Милдред не ответила; но она подумала, что в одном из этих случаев тонзура была так мало видна, так сильно скрыта из виду, что могла не оказать должного предохранительного влияния. Она встала, и они продолжили свою прогулку, или, вернее, свое восхождение. И теперь объем дыма, который некоторое время был скрыт от глаз самой горой, вырвался на них, и несколько минут поместили их на вершине. Они стояли внутри кратера, или того, что им было, ибо в настоящее время гора разряжается через высокий конус, который поднимается с одной стороны этого странного, черного, сернистого амфитеатра. Вокруг них, однако, вулканические пары поднимались из бесчисленных трещин, и горячая лава изливалась, двигаясь медленно, с тусклым красным жаром. Здесь не было нужды в дополнительной одежде. Их ноги горели там, где они стояли. Они снова сменили холод зимы не на жар лета, а печи.
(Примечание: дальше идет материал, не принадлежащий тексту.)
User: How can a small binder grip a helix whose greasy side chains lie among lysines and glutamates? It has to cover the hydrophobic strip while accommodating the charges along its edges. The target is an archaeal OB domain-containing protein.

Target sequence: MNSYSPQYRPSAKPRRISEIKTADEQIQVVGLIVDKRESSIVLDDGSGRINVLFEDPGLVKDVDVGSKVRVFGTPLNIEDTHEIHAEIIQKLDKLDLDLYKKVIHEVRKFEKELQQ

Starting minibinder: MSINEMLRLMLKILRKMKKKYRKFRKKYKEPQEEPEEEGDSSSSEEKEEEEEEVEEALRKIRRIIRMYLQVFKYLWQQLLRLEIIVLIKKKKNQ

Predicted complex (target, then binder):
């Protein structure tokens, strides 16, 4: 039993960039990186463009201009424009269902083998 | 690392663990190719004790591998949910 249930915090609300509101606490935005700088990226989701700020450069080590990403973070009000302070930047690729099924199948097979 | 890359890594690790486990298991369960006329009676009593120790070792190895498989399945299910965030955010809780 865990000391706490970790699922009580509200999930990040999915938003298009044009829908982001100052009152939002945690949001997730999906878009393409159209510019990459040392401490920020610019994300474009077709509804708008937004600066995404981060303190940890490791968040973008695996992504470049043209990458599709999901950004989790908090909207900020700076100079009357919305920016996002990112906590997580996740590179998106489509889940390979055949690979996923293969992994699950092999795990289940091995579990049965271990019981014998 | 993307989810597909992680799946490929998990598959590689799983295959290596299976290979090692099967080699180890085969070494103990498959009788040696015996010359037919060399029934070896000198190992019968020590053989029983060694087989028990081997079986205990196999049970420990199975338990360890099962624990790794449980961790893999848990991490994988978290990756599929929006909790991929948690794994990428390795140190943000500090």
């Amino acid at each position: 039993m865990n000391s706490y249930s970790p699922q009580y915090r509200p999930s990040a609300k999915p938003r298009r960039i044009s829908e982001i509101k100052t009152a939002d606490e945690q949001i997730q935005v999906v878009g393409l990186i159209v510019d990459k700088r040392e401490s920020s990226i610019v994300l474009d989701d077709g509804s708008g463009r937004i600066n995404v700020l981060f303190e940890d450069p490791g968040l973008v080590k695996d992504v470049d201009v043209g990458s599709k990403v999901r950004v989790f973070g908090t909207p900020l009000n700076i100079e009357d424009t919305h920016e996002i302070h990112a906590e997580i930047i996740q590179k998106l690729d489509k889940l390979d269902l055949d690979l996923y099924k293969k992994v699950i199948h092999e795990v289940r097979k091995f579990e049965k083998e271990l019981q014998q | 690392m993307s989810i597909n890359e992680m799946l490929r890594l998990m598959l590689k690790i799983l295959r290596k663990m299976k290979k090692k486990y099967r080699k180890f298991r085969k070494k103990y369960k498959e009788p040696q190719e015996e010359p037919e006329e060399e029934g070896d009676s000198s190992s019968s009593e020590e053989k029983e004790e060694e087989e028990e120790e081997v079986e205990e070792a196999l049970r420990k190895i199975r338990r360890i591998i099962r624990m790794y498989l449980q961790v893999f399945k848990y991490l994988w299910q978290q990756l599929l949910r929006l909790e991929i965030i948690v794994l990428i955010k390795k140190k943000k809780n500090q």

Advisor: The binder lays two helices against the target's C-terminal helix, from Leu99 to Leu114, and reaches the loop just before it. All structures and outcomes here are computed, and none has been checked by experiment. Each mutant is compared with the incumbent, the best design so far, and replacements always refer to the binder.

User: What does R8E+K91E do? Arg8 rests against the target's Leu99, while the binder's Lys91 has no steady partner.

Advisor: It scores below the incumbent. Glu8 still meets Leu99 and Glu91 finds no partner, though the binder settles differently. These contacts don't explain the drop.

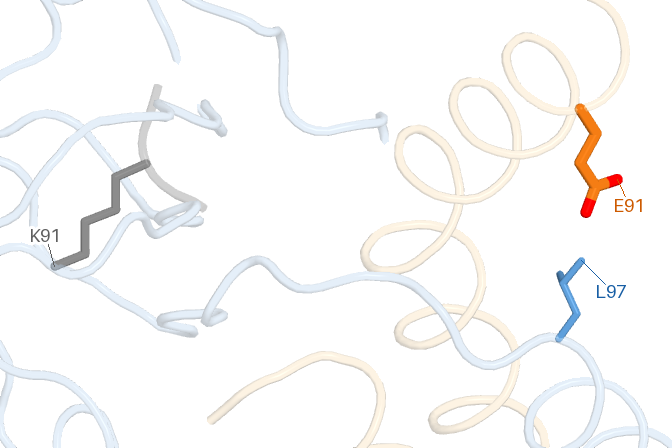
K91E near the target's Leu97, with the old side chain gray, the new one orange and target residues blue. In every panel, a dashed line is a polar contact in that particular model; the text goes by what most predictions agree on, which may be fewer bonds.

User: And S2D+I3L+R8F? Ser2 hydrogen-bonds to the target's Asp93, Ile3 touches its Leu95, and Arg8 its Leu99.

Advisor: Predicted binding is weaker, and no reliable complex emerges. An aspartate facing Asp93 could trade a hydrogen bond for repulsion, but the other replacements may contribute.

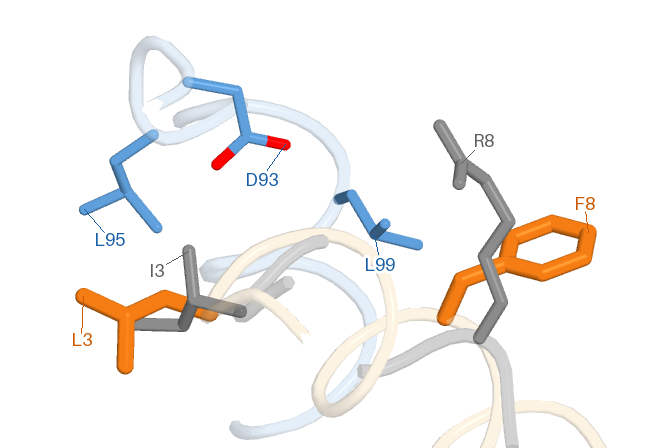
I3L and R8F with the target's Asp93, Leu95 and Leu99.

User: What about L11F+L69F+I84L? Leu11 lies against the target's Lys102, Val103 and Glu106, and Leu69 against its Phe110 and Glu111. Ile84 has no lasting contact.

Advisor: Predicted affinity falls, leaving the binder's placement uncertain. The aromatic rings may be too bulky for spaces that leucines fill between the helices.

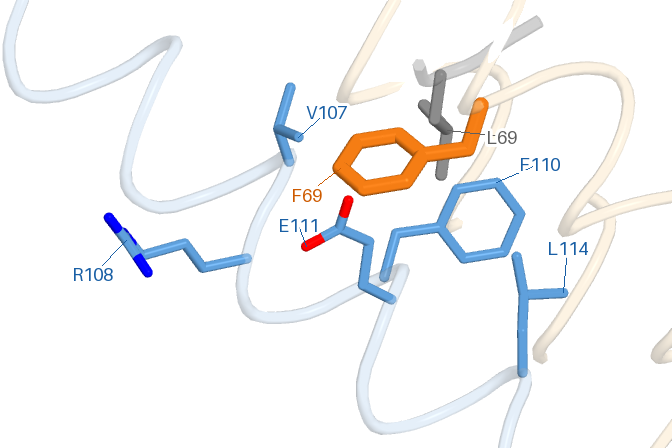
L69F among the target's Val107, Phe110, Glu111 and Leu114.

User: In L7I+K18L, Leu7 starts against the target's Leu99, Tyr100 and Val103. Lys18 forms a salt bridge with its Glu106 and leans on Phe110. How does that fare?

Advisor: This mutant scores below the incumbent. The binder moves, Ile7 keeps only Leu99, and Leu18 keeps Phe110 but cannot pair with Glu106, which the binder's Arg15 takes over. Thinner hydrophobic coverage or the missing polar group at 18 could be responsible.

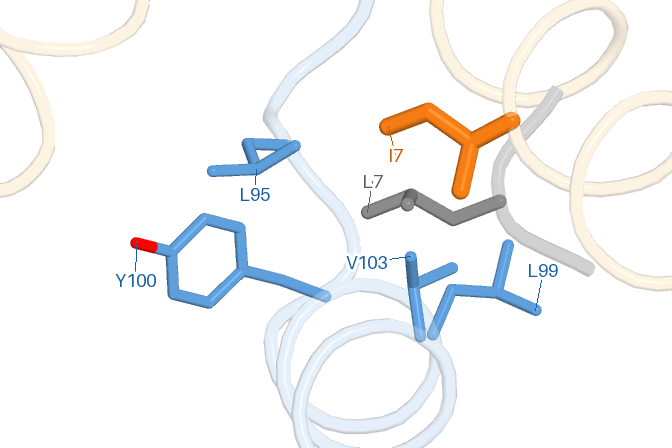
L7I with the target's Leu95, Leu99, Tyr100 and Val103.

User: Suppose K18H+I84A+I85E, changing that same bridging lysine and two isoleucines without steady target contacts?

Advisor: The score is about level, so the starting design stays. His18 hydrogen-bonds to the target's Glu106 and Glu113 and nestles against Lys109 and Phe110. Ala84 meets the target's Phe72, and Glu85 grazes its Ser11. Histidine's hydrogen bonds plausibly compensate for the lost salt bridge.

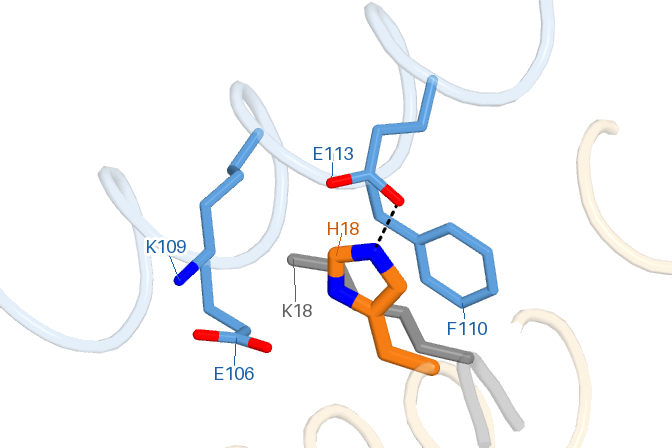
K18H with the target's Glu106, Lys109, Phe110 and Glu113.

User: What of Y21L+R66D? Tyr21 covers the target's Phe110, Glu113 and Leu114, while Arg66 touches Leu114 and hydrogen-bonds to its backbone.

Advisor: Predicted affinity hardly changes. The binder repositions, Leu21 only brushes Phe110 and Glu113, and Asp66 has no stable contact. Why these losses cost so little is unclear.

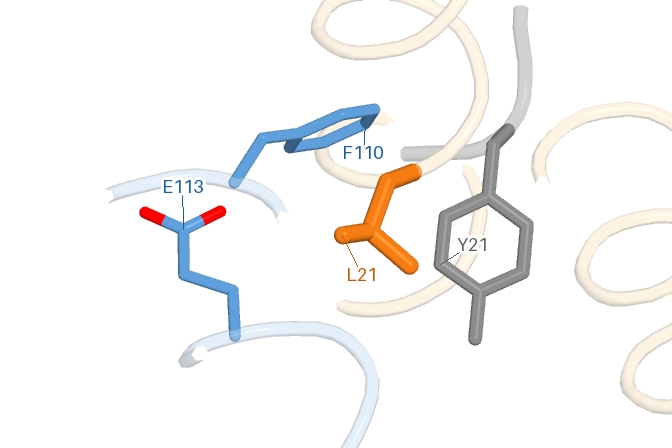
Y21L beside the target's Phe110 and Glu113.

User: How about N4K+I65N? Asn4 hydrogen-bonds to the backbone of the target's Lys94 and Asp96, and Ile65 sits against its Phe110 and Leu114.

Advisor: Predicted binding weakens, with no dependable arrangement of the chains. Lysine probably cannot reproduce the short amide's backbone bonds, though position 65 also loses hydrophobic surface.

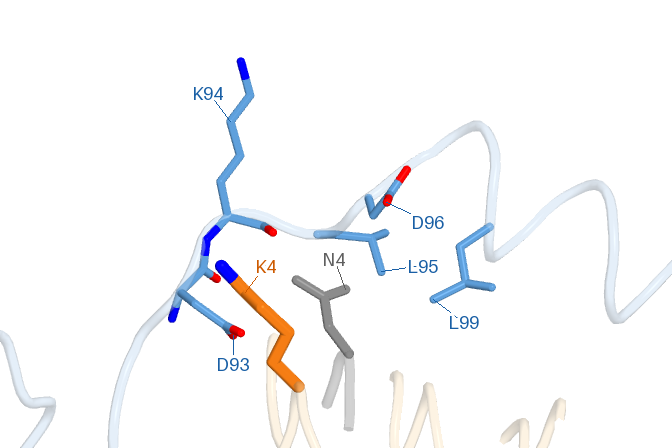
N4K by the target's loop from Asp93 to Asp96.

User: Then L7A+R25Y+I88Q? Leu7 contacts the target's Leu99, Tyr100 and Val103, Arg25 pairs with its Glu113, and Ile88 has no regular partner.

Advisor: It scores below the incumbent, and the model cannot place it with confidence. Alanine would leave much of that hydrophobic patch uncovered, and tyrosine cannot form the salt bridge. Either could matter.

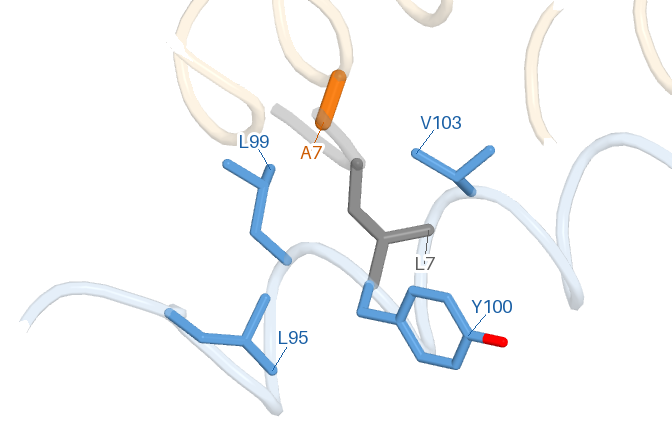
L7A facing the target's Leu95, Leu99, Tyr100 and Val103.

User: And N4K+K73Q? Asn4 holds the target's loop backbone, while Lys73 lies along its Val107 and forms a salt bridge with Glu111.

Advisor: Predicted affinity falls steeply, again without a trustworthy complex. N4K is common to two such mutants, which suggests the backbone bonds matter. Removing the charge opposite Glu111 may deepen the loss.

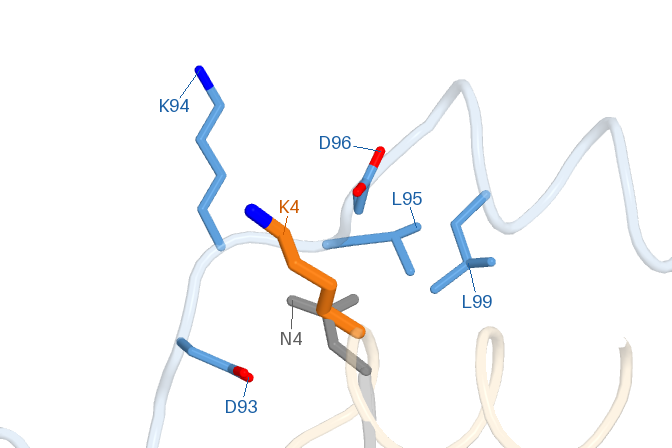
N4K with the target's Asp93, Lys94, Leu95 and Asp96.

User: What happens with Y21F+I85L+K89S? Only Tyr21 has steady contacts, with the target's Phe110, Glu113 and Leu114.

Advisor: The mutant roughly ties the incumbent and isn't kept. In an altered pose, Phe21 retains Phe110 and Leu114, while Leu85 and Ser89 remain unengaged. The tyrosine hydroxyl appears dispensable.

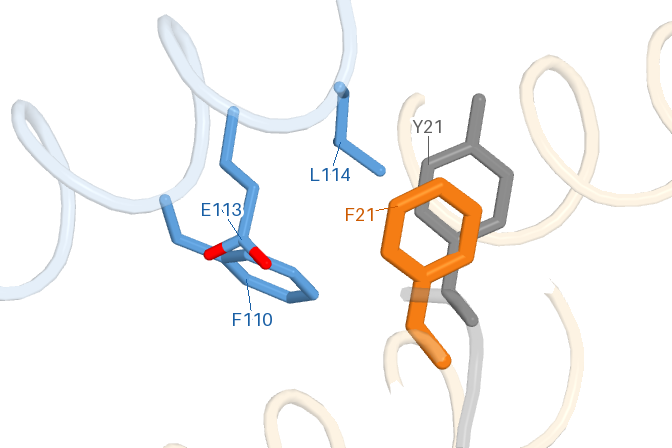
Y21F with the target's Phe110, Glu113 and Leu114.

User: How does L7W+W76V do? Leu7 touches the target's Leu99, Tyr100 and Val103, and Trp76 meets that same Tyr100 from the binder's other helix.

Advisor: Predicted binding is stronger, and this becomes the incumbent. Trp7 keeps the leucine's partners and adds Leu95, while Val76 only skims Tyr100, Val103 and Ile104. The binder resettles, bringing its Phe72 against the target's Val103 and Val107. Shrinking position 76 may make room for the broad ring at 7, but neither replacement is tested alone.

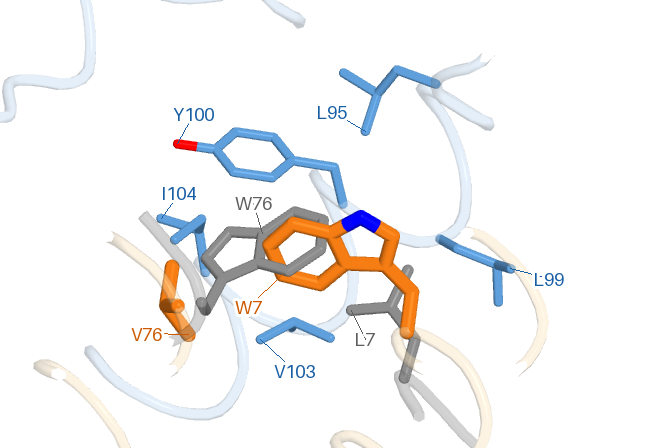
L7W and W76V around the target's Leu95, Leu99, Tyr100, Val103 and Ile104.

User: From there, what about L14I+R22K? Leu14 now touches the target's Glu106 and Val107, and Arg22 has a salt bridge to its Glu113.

В этой сцене есть ужасающее величие. Черные массы лавы, чья поверхность здесь имеет оттенок и текстуру шлака, нагромождены и сбиты вместе с величайшей нерегулярностью, с глубокими трещинами между ними, точно так же, хотя материал так различен, как блоки льда в ледниках Монблана. Иногда эти шлаковые поверхности волнуются и принимают вид черных колец, как у огромного каната, уложенного параллельными складками. Эти кольца, по мере того как вы продвигаетесь, объясняются; ибо вы увидите тускло-красную лаву, сочащуюся из-под одного из тех больших блоков, длинной и узкой волной, которая не оседает, а застывает по мере остывания и в этой форме выталкивается вперед следующей волной. В другой части лава течет небольшим потоком, около фута в ширину, точно как металл в литейной, но медленнее, и поверхность затуманена черной чешуйчатой пленкой; приподняв которую палкой, пламя вырывается наружу. Она течет так медленно, что иногда вы должны внимательно наблюдать за ней, прежде чем обнаружите движение; вы можете смотреть на такой поток и не подозревать, что это тот самый скрытный Флегетон, пока внезапно он не покажется шевелящимся, как огромный змей, движущийся во сне.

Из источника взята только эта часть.